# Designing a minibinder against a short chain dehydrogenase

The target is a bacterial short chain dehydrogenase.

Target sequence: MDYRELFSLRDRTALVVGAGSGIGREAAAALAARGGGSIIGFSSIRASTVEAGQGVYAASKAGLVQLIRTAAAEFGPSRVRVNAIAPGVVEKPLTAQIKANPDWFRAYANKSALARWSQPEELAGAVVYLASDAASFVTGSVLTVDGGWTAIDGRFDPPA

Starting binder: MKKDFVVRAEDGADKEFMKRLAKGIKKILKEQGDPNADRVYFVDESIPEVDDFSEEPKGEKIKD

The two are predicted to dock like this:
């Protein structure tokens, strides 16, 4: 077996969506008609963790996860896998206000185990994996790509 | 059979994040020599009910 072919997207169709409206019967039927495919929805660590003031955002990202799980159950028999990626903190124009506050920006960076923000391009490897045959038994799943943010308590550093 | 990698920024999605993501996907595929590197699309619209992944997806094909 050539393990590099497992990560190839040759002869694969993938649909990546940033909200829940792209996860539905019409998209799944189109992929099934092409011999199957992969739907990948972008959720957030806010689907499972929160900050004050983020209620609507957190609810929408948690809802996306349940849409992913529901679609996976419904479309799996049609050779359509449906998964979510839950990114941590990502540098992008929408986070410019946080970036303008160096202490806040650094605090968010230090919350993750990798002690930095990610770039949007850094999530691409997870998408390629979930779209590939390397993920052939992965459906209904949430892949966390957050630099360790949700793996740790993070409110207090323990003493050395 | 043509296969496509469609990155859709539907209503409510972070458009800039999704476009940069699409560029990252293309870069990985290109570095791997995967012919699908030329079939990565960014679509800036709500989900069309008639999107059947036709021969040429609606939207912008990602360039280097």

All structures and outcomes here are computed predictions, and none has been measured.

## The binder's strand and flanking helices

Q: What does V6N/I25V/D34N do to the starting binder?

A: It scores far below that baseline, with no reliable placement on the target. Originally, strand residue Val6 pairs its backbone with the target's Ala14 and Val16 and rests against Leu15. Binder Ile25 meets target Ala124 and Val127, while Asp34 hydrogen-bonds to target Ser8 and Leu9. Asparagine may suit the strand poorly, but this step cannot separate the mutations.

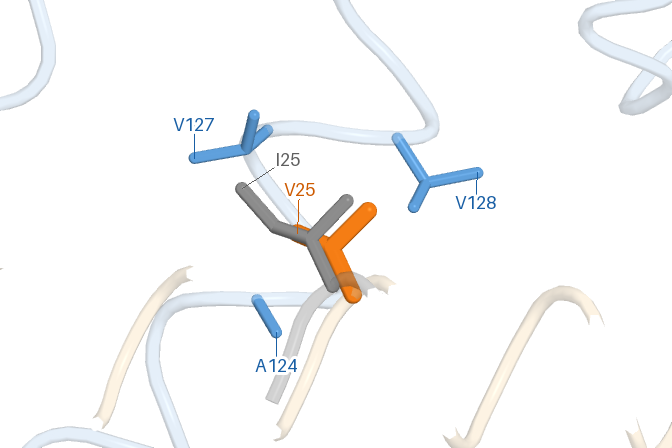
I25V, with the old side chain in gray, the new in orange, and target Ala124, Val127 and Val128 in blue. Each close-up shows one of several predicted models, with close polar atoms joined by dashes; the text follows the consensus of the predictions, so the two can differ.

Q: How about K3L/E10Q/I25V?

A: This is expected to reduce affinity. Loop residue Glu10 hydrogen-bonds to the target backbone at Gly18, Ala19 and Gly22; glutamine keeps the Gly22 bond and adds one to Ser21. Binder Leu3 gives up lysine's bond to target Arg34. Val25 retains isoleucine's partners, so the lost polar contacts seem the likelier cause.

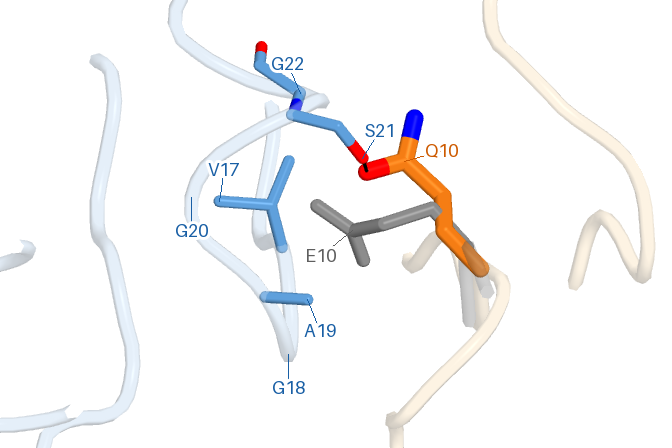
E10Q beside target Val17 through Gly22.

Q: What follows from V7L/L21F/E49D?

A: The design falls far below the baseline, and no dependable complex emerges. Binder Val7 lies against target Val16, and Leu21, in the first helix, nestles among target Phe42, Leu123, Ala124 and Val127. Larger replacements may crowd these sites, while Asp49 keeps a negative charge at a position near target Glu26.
-.-.-
• Assignment:
Reproduce exactly, please, only the lines from the start of the data above to the line that contains "The two are", with both ends kept.

• Written solution:
# Designing a minibinder against a short chain dehydrogenase

The target is a bacterial short chain dehydrogenase.

Target sequence: MDYRELFSLRDRTALVVGAGSGIGREAAAALAARGGGSIIGFSSIRASTVEAGQGVYAASKAGLVQLIRTAAAEFGPSRVRVNAIAPGVVEKPLTAQIKANPDWFRAYANKSALARWSQPEELAGAVVYLASDAASFVTGSVLTVDGGWTAIDGRFDPPA

Starting binder: MKKDFVVRAEDGADKEFMKRLAKGIKKILKEQGDPNADRVYFVDESIPEVDDFSEEPKGEKIKD

The two are predicted to dock like this:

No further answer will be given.